Norm used to say that you should treat people how you want to be treated yourself. Mum Betty was more fiery. She would say that you should treat people how they treat you.
Lessons in common courtesy resonated in a young Bellamy.
“We all get different values from our mums and dads and our school teachers and junior coaches and teammates and our school mates,” he says. “That’s probably the one that just stuck with me.”
He is still numbed by the loss of his mum. She backed him through every club change, as both a player and coach. There was a mother/son bond which he never tried to mask.
He hasn’t been back home to Portland, a couple of hours northwest of Sydney, since her passing. It feels too painful to visit.
“I miss her a fair bit, “ he says, with his customary understatement.
Other familial influences have been less expected. When granddaughter Billie arrived, colleagues and players noticed an instant change.

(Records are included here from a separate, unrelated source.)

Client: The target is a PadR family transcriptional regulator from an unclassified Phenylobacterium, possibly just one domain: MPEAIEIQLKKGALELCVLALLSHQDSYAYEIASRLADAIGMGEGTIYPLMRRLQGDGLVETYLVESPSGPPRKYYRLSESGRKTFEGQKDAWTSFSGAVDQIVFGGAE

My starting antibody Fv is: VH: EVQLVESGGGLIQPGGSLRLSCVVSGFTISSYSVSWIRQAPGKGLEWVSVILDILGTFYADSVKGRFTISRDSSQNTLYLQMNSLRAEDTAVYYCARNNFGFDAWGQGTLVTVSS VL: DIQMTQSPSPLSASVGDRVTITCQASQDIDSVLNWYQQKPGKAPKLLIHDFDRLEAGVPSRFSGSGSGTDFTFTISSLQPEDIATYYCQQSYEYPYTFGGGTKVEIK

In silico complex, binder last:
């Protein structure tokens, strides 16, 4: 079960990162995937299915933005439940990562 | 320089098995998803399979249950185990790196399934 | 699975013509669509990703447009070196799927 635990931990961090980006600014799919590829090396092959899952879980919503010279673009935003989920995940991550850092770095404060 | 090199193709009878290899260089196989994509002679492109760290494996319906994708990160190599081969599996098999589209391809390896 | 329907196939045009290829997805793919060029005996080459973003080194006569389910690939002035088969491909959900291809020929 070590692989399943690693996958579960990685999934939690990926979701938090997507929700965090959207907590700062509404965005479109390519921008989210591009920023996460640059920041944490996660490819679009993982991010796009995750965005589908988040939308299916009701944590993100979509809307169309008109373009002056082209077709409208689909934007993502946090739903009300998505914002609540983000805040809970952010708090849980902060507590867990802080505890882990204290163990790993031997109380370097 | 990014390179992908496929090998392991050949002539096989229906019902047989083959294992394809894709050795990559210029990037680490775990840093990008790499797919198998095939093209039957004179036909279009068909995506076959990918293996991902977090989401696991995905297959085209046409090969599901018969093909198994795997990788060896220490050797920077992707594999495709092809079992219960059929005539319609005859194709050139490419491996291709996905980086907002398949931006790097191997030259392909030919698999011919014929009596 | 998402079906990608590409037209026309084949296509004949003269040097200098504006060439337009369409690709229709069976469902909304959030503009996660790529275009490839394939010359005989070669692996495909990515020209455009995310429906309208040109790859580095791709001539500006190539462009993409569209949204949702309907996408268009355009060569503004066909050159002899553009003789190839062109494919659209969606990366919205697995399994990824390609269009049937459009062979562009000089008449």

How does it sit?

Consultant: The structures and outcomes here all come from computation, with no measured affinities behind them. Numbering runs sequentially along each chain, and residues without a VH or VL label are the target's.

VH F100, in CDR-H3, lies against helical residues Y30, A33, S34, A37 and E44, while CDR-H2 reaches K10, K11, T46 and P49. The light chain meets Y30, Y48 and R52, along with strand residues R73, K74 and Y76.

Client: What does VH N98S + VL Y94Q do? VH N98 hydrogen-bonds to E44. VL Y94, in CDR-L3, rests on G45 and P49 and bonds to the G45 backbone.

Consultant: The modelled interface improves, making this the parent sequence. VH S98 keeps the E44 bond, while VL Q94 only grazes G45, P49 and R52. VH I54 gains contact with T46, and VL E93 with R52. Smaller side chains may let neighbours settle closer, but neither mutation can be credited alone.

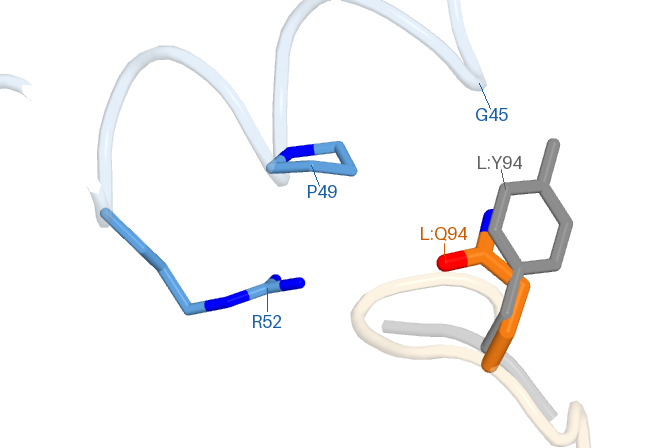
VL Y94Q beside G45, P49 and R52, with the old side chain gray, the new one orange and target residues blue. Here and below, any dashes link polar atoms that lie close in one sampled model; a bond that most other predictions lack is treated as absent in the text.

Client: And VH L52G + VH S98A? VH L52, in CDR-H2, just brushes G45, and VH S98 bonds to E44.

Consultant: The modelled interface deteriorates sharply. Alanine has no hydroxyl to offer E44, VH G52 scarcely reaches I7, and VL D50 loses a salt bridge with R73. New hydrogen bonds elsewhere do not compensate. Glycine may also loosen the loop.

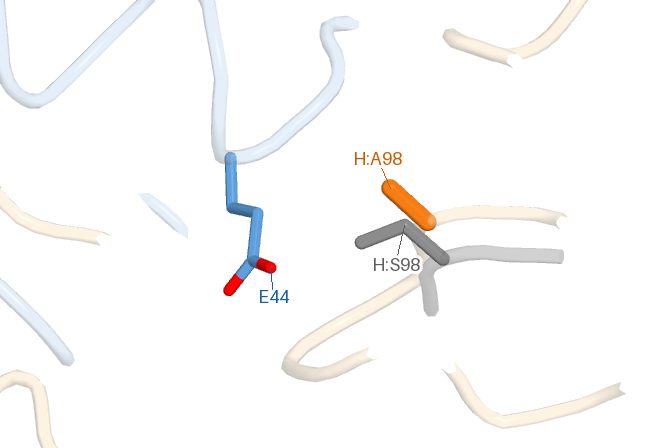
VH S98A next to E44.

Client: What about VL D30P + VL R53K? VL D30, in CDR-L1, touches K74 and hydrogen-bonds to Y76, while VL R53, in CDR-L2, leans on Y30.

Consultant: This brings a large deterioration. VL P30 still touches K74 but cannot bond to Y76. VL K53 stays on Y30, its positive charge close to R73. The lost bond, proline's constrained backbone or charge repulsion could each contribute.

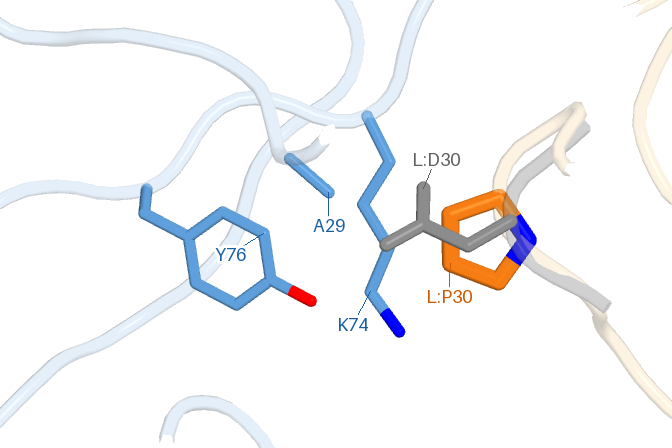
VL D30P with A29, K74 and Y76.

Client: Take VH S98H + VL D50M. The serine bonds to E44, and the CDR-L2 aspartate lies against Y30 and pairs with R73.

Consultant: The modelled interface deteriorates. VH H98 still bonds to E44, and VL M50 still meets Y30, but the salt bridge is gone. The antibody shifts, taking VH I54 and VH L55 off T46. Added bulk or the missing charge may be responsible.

Billie the baby was quickly nicknamed “the Pacifier”. “I’ve seen him after games where we haven’t played well and lost and he’d be really fired up,” Ponissi says. “And suddenly the grandkids walk into the dressing room and it’s like we’ve just won the grand final.”
Bellamy hadn’t much considered the power of grandchildren before his own started appearing. He felt calmer, as others pointed out. He mellowed in his approach. Losses were not as enduring in the aftermath. He had regular visits to look forward to.
“I don’t know if that’s what happens to most people but I think it happened to me,” he says.
Team captain Harry Grant puts Bellamy alongside his mother and father as a life influence. He says that what the audience sees – Bellamy’s tendency for game time histrionics – can be slightly misleading.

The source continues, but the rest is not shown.